- Original British lobby card
- Directed by: Lance Comfort
- Written by: Harry Booth Brian Clemens Michael Deeley Jon Penington
- Produced by: Harry Booth Michael Deeley Jon Penington
- Starring: Patricia Dainton Stephen Murray Patrick Barr Dermot Walsh
- Cinematography: Gerald Gibbs
- Music by: Edwin Astley
- Production company: Towers of London Productions
- Distributed by: Grand National (UK)
- Release date: June 1957;
- Running time: 71 minutes
- Country: United Kingdom
- Language: English
- Budget: £20,000

= At the Stroke of Nine =

1957 British film by Lance Comfort

At the Stroke of Nine is a 1957 British crime film directed by Lance Comfort and starring Patricia Dainton, Stephen Murray, Patrick Barr and Dermot Walsh. It was written by Harry Booth, Brian Clemens, Michael Deeley and Jon Penington. A female journalist is kidnapped by a madman who forces her to write articles about him and threatens to kill her.

==Plot==
When reporter Sally Bryant chases a major scoop, she is captured by concert pianist Stephen Garrett, who says he will murder her within the next five days. He forces her to send daily reports of her ordeal to her newspaper. The typeface of the reports gives a clue to the police, who reach Garrett's house in time to prevent him from strangling Sally.

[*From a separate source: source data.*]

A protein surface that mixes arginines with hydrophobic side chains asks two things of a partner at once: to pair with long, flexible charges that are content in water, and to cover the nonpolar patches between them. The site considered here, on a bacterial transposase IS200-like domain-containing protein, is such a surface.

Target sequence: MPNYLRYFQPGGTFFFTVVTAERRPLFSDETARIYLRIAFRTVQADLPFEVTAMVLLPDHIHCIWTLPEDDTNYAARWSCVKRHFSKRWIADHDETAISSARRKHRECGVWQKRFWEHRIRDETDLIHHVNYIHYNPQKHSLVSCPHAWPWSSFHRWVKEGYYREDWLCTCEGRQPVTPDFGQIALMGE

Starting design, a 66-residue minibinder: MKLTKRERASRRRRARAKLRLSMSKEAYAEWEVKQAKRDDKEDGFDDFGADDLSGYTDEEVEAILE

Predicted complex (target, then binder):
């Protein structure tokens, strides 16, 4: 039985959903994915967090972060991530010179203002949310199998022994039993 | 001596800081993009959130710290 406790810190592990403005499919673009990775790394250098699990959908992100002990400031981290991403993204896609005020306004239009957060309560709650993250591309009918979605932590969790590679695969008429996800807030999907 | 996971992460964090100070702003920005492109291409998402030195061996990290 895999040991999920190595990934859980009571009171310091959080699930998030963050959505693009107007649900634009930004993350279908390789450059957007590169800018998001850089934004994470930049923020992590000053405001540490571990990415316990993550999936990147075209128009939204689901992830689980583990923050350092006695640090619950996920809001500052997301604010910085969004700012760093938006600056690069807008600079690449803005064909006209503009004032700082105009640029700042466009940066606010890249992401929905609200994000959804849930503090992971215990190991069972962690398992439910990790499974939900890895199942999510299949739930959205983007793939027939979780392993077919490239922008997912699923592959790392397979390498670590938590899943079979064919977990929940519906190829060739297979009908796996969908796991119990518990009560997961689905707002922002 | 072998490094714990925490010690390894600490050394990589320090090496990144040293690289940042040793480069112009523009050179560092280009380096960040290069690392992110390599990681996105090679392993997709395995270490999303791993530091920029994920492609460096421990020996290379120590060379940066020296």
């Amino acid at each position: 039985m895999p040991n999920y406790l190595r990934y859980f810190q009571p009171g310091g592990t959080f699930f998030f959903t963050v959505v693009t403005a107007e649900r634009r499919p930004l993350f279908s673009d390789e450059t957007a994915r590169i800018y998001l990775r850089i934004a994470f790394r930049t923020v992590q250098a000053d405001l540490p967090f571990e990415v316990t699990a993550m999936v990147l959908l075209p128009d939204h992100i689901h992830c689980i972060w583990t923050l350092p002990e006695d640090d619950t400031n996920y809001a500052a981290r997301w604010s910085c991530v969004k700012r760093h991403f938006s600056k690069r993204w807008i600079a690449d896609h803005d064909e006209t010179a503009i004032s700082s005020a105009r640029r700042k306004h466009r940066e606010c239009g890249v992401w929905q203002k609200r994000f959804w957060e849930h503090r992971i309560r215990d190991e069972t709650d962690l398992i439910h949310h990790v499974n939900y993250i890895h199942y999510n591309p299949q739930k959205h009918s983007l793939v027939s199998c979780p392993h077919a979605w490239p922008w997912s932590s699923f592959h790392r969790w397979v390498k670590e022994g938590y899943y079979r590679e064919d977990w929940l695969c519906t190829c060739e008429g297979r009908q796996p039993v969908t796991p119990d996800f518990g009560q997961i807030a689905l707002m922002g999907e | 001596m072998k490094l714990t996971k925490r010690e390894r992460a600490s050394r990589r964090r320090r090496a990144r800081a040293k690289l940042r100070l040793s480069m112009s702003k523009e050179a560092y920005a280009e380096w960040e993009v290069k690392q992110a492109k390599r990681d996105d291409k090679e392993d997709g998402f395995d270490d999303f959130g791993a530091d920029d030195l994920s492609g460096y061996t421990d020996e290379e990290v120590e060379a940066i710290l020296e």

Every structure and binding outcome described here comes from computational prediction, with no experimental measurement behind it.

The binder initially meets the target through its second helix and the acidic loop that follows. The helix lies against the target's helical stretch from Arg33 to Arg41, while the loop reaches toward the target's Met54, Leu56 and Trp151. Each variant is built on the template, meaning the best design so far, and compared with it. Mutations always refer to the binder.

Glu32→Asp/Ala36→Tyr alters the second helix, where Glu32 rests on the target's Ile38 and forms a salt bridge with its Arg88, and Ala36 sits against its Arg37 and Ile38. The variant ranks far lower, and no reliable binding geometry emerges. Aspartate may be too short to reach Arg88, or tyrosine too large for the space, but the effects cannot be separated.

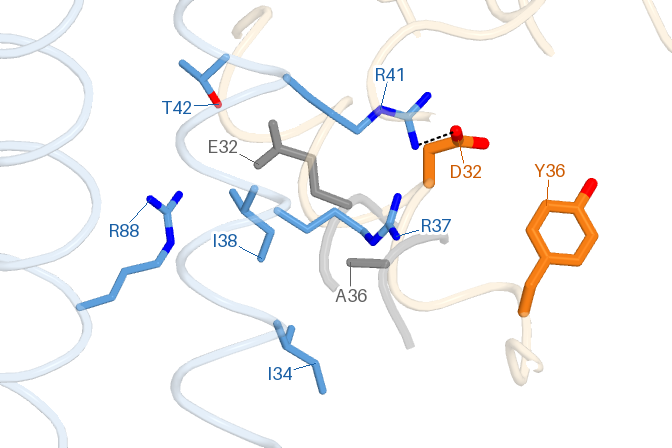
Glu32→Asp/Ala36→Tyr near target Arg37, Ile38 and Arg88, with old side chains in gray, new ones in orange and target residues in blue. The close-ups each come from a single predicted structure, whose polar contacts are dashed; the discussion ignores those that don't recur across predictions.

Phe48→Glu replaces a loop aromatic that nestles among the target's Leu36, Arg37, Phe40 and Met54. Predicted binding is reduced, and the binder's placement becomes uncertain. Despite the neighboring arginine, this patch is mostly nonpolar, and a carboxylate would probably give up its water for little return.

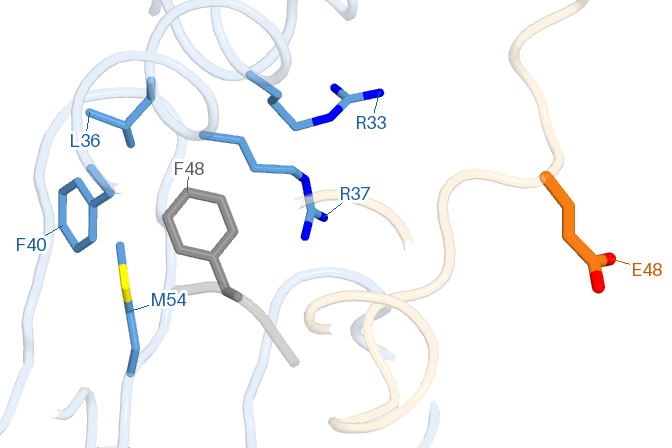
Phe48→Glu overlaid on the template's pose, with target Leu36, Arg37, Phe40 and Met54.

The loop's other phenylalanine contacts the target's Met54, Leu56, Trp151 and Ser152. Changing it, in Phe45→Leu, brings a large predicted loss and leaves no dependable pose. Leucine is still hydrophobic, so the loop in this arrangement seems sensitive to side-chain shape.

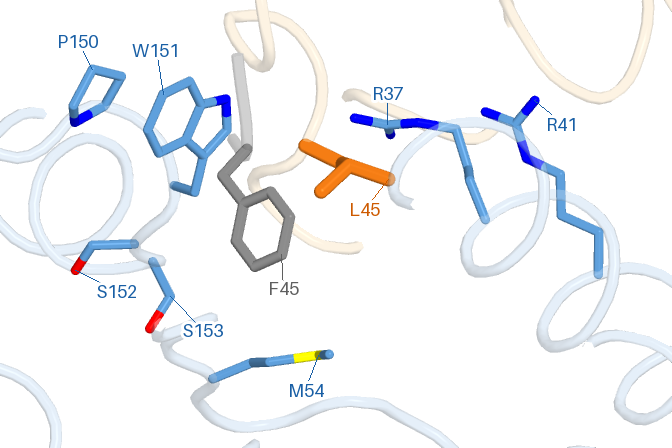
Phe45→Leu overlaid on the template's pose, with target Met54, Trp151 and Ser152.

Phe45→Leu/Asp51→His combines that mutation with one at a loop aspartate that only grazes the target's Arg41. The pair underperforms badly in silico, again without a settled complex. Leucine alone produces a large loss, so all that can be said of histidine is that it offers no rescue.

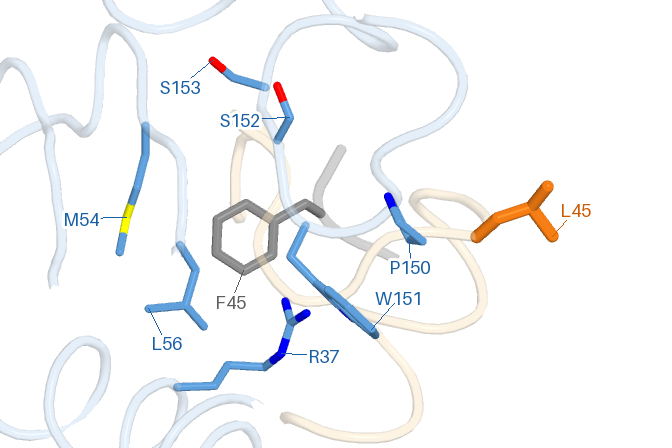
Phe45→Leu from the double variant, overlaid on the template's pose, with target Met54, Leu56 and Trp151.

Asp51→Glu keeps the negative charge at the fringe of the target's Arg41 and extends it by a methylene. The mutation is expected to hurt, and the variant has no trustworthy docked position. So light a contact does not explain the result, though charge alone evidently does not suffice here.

Garrett falls out of a window to his death.

==Cast==
- Patricia Dainton as Sally Bryant
- Stephen Murray as Stephen Garrett
- Patrick Barr as Frank
- Dermot Walsh as MacDonnell
- Clifford Evans as Inspector Hudgell
- Leonard White as Thompson
- Reginald Green as Toby
- Alexander Doré as Carter
- Leonard Sharp as news vendor
- Robert Hartley as Westcott
- Frank Atkinson as porter
- William Moore as Campion
- Marianne Stone as secretary
- George Lee as young reporter
- William Hepper as clerk
- Donald B. Edwards as Gray

==Reception==
The Monthly Film Bulletin wrote: "This implausible melodrama has little to recommend it. The villain has no virtues and the hero no vices; the heroine registers suitable cold terror: and the script calls for little more from them."

Picture Show called the film a "taut and suspenseful drama."

TV Guide wrote, "the frantic search for the loonie by police offers some interesting scenes with fair suspense."